Digitale Medien haben in den letzten Jahren unsere Gesellschaft und Kultur verändert. Das Internet ist zu einem bedeutenden Teil unseres Alltags, zum Motor gesellschaftlicher Veränderungen und wirtschaftlichen Wachstums geworden. Es hat einen Einfluss auf unsere Art zu kommunizieren, einzukaufen, Musik zu hören und uns an öffentlichen Debatten zu beteiligen. Im Internet ist heutzutage jeder in der einen Sekunde Urheber, in der nächsten Konsument, in der folgenden Autor und dann wieder Leser. Nicht nur während des arabischen Frühlings hat sich gezeigt, wie wichtig ein freies und offenes Internet ist – auch die Anti-ACTA Proteste von mehreren hunderttausenden Menschen in Deutschland und ganz Europa haben dies deutlich gemacht.

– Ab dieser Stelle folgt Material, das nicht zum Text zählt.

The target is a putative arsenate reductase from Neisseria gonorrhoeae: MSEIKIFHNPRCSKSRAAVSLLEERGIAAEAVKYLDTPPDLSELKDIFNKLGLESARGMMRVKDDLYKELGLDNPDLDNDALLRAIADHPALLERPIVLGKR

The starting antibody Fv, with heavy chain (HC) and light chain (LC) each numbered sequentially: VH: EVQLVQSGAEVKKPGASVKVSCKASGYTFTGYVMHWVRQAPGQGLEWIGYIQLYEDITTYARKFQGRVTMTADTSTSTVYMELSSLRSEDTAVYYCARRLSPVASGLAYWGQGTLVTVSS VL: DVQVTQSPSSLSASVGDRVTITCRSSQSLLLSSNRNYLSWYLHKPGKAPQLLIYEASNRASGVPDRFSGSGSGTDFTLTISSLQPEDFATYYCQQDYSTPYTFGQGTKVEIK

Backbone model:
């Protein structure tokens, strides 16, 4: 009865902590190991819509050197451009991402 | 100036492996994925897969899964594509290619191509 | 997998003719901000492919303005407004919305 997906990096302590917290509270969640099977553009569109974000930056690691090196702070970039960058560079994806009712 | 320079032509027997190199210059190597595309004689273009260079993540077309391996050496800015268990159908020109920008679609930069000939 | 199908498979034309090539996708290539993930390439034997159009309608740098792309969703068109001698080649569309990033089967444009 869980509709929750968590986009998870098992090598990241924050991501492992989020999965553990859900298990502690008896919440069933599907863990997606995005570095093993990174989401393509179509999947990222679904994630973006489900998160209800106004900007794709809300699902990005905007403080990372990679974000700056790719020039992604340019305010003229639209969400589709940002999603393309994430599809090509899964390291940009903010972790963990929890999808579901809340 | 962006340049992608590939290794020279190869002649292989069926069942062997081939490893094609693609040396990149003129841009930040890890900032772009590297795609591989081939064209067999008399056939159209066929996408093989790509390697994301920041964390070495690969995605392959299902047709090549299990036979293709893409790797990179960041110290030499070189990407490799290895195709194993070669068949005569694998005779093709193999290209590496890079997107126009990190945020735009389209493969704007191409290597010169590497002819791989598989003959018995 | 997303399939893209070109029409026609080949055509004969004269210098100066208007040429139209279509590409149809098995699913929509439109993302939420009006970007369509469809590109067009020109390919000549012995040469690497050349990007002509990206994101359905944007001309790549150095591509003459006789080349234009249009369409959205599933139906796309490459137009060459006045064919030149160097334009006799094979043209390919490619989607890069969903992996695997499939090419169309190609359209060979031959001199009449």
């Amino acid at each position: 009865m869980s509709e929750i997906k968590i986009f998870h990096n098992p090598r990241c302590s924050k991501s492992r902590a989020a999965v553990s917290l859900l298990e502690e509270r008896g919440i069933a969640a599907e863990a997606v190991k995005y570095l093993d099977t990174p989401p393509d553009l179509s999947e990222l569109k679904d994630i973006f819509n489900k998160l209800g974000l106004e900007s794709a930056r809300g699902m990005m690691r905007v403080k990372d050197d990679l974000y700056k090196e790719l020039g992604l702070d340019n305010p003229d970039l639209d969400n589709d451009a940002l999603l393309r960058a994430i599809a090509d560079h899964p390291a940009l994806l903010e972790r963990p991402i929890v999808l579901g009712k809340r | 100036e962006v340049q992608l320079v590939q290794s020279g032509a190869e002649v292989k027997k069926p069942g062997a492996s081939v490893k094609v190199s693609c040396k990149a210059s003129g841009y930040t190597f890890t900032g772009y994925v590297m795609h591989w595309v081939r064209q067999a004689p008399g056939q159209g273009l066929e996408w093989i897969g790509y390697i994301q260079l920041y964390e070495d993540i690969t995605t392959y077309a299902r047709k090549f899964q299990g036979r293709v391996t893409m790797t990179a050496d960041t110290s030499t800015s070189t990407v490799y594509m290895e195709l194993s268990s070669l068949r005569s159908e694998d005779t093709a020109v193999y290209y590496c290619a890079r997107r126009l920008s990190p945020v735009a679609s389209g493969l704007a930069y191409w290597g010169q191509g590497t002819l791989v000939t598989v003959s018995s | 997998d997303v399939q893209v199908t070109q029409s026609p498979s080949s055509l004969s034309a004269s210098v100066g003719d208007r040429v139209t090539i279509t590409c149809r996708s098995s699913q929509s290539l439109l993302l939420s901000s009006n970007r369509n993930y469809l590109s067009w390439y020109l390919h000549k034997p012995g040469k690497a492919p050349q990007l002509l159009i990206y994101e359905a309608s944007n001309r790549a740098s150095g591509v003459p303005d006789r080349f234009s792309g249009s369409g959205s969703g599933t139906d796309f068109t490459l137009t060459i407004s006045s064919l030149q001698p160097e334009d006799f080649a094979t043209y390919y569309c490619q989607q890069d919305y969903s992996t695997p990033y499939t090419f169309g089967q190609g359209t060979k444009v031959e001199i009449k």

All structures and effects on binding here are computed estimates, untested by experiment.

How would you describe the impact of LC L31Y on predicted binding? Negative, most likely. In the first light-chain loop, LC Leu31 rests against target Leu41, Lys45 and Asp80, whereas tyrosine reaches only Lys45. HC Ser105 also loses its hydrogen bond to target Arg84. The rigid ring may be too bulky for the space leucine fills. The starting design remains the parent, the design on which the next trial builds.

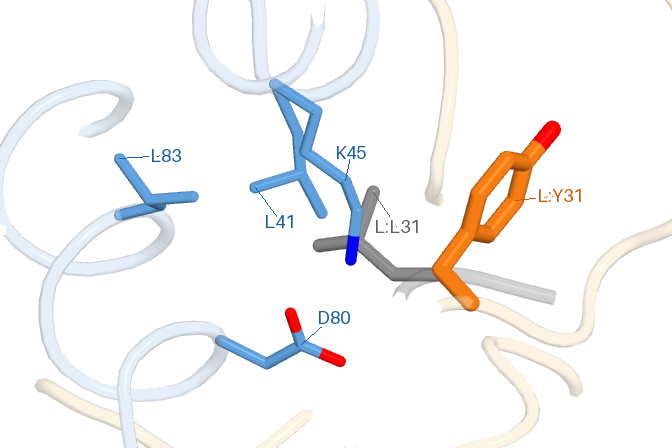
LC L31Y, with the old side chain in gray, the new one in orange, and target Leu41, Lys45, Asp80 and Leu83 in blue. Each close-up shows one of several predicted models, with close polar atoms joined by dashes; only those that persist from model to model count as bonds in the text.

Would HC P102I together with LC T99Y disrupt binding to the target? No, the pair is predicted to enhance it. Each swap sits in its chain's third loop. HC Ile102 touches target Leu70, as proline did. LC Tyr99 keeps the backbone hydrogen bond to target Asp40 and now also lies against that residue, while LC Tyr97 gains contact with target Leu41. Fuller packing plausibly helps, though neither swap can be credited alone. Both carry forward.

Durch die freie und offene Struktur wurde das Internet erfolgreich. Seit Anbeginn tragen viele verschiedene Akteure hierzu bei: Nutzer, Akademiker, Entwickler und Unternehmen. Dieser Erfolg hat das Internet aber auch zum Objekt nationaler und internationaler Machtkämpfe werden lassen.

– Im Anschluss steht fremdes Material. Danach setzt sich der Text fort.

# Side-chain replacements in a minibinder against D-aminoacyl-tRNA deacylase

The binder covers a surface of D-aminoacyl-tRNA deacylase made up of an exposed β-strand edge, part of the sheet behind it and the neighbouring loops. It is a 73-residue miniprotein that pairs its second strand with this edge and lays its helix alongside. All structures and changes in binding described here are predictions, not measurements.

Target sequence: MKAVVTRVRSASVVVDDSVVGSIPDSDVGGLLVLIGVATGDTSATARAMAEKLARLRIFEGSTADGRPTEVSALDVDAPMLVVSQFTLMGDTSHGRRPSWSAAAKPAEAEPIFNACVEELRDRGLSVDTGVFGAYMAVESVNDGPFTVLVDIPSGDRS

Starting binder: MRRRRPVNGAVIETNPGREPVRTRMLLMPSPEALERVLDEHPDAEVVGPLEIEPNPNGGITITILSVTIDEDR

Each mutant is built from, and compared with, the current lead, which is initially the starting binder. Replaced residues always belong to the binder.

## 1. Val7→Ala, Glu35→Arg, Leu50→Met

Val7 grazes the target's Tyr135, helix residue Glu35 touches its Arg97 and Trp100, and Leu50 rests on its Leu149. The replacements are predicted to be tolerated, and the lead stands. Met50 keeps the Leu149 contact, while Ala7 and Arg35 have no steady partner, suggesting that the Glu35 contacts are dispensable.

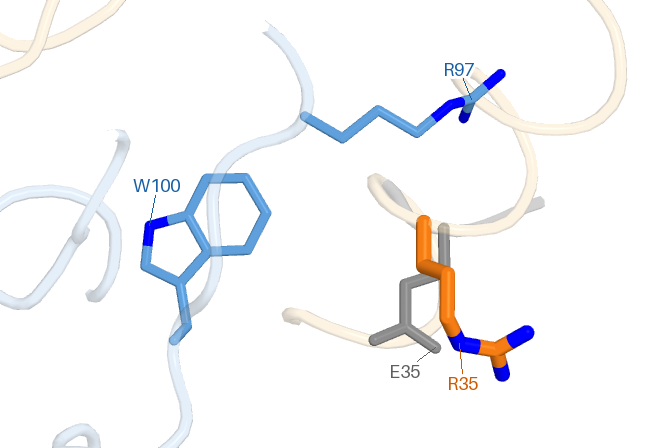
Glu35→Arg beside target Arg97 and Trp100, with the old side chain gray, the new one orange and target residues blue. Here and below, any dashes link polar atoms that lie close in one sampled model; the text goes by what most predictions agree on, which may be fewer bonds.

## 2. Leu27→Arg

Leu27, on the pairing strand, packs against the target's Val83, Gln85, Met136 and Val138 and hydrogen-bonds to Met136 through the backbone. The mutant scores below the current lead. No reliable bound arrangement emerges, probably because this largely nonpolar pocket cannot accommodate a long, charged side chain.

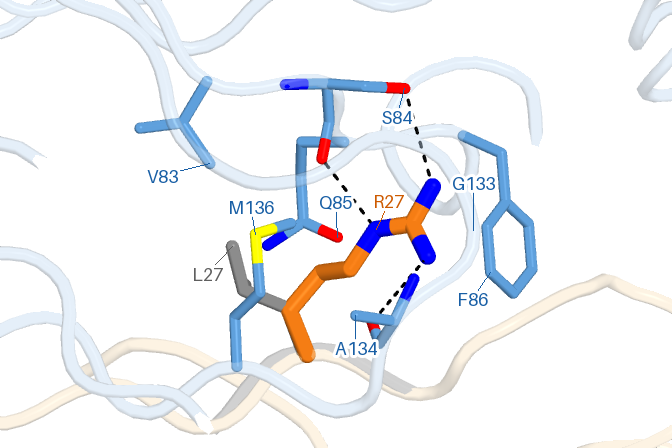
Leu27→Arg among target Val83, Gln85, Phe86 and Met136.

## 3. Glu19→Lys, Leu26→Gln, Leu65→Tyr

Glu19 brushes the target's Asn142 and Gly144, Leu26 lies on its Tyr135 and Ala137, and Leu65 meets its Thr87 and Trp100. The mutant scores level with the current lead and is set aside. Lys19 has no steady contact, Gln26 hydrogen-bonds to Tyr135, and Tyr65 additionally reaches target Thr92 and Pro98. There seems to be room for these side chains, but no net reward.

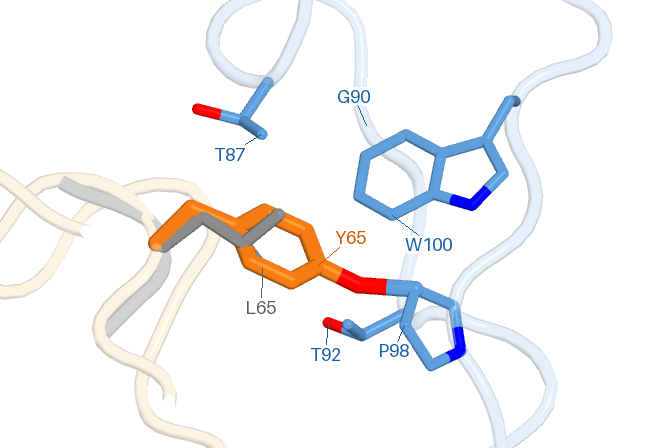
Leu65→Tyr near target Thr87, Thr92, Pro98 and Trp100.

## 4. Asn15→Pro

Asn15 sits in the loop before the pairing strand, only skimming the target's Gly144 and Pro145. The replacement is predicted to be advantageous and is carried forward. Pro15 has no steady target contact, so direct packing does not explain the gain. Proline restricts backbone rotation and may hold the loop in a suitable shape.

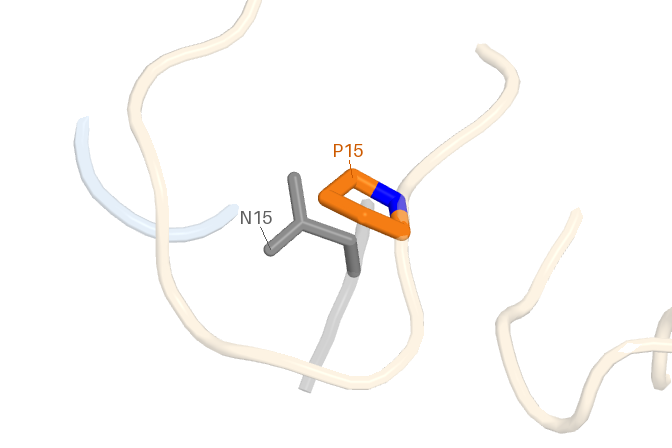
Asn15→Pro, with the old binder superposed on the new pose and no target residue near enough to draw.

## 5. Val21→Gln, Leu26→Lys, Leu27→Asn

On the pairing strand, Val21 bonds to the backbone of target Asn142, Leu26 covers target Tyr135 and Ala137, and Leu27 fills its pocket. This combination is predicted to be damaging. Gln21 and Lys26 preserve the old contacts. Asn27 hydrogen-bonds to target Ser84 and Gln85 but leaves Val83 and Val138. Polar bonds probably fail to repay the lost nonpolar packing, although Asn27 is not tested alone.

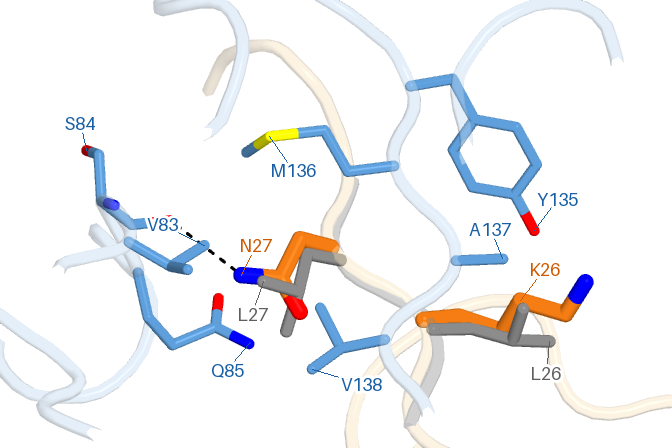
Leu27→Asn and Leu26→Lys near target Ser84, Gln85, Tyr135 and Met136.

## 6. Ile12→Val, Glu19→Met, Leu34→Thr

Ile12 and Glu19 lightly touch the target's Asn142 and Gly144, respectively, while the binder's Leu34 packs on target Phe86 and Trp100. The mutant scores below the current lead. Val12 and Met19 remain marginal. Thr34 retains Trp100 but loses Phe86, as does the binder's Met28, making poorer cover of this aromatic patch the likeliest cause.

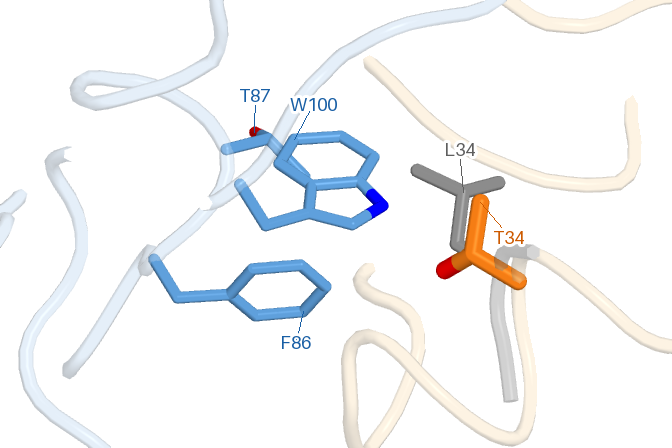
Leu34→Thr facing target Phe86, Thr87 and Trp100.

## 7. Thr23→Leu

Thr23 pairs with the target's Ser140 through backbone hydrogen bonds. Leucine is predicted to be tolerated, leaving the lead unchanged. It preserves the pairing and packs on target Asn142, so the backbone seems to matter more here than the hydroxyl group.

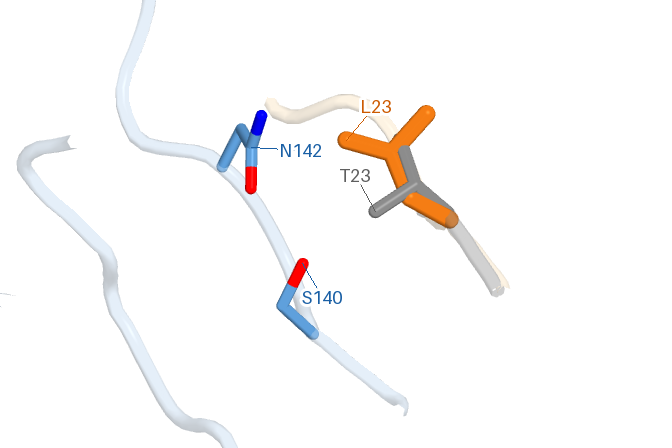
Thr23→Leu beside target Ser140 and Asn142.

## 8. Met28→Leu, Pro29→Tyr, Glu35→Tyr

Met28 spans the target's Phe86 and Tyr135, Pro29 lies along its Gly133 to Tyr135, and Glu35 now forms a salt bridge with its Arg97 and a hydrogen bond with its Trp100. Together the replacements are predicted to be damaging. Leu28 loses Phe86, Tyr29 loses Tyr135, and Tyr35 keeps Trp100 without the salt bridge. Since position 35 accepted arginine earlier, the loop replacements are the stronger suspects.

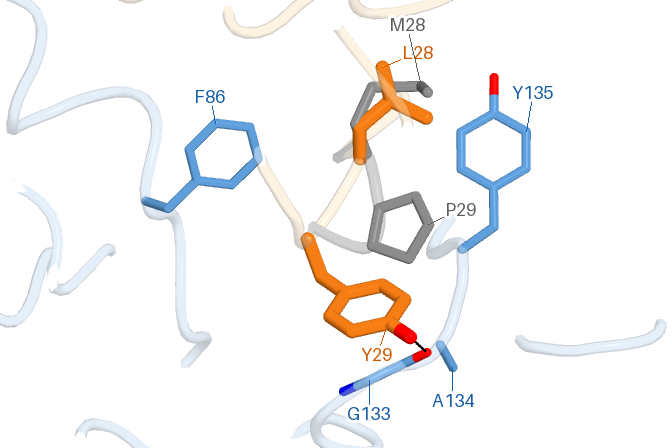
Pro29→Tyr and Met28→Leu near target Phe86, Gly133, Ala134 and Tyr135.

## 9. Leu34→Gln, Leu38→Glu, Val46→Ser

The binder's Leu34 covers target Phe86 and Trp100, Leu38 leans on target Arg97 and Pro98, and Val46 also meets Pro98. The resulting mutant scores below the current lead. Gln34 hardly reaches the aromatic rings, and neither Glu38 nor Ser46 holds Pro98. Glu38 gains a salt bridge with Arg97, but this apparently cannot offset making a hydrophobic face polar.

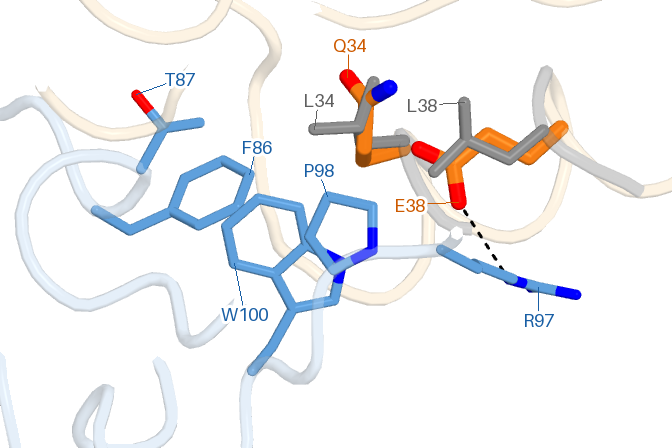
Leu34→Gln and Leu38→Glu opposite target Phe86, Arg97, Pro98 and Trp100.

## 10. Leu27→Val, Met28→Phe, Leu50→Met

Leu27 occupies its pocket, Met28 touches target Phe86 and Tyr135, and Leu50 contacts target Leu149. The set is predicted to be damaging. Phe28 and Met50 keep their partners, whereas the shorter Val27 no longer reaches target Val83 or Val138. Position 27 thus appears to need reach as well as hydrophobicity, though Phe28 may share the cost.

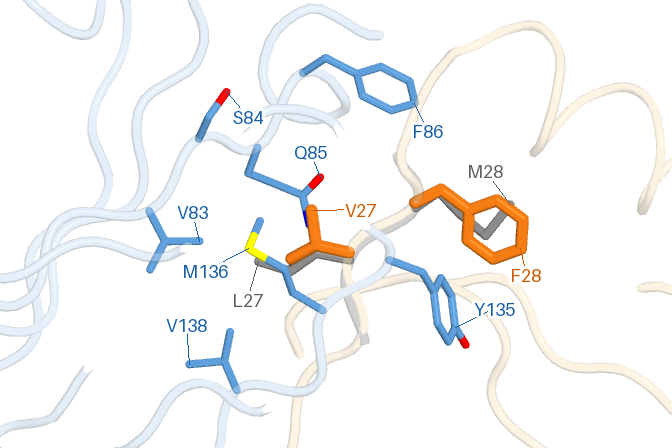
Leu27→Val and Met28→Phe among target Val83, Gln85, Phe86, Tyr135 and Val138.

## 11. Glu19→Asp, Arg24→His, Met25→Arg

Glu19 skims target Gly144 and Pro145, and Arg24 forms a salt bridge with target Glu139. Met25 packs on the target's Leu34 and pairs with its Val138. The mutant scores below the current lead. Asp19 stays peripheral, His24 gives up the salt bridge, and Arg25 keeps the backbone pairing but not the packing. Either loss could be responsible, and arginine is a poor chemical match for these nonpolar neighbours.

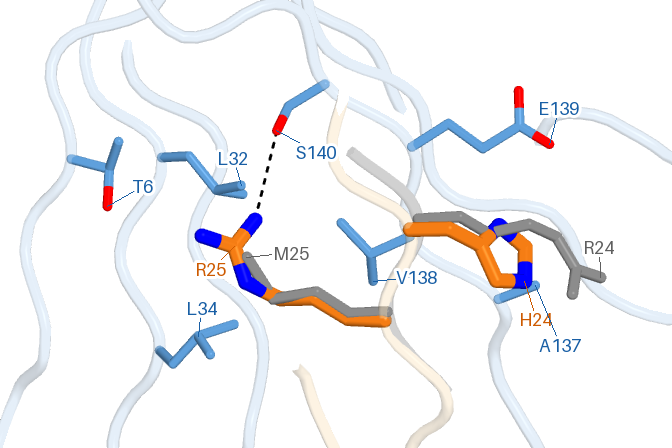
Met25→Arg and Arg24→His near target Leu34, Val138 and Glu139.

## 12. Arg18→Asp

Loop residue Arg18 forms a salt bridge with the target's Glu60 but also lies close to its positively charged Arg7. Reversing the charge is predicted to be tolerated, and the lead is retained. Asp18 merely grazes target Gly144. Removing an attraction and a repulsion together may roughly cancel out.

Vom 3. bis 14. Dezember 2012 organisiert nun die Internationalen Fernmeldeunion (ITU) die Weltkonferenz zur internationalen Telekommunikation (WCIT-12) in Dubai. Die sogenannten „International Telecommunication Regulations“ (ITRs) werden derzeit überarbeitet und sollen Ende des Jahres verabschiedet werden. Die ITRs sind seit 1988 in Kraft und sind ein weltweit geltender Vertrag für den Betrieb und die Abrechnung internationaler Telekommunikationsdienste. Jetzt will die ITU in vielen Bereichen ein erweitertes Mandat und so zur führenden, internationalen Organisation für Internetsicherheit werden. Bestimmte Staaten, wie Russland und China, wollen der Internationalen Fernmeldeunion deutlich mehr Verantwortung übertragen und dabei mehr Macht über das Internet geben.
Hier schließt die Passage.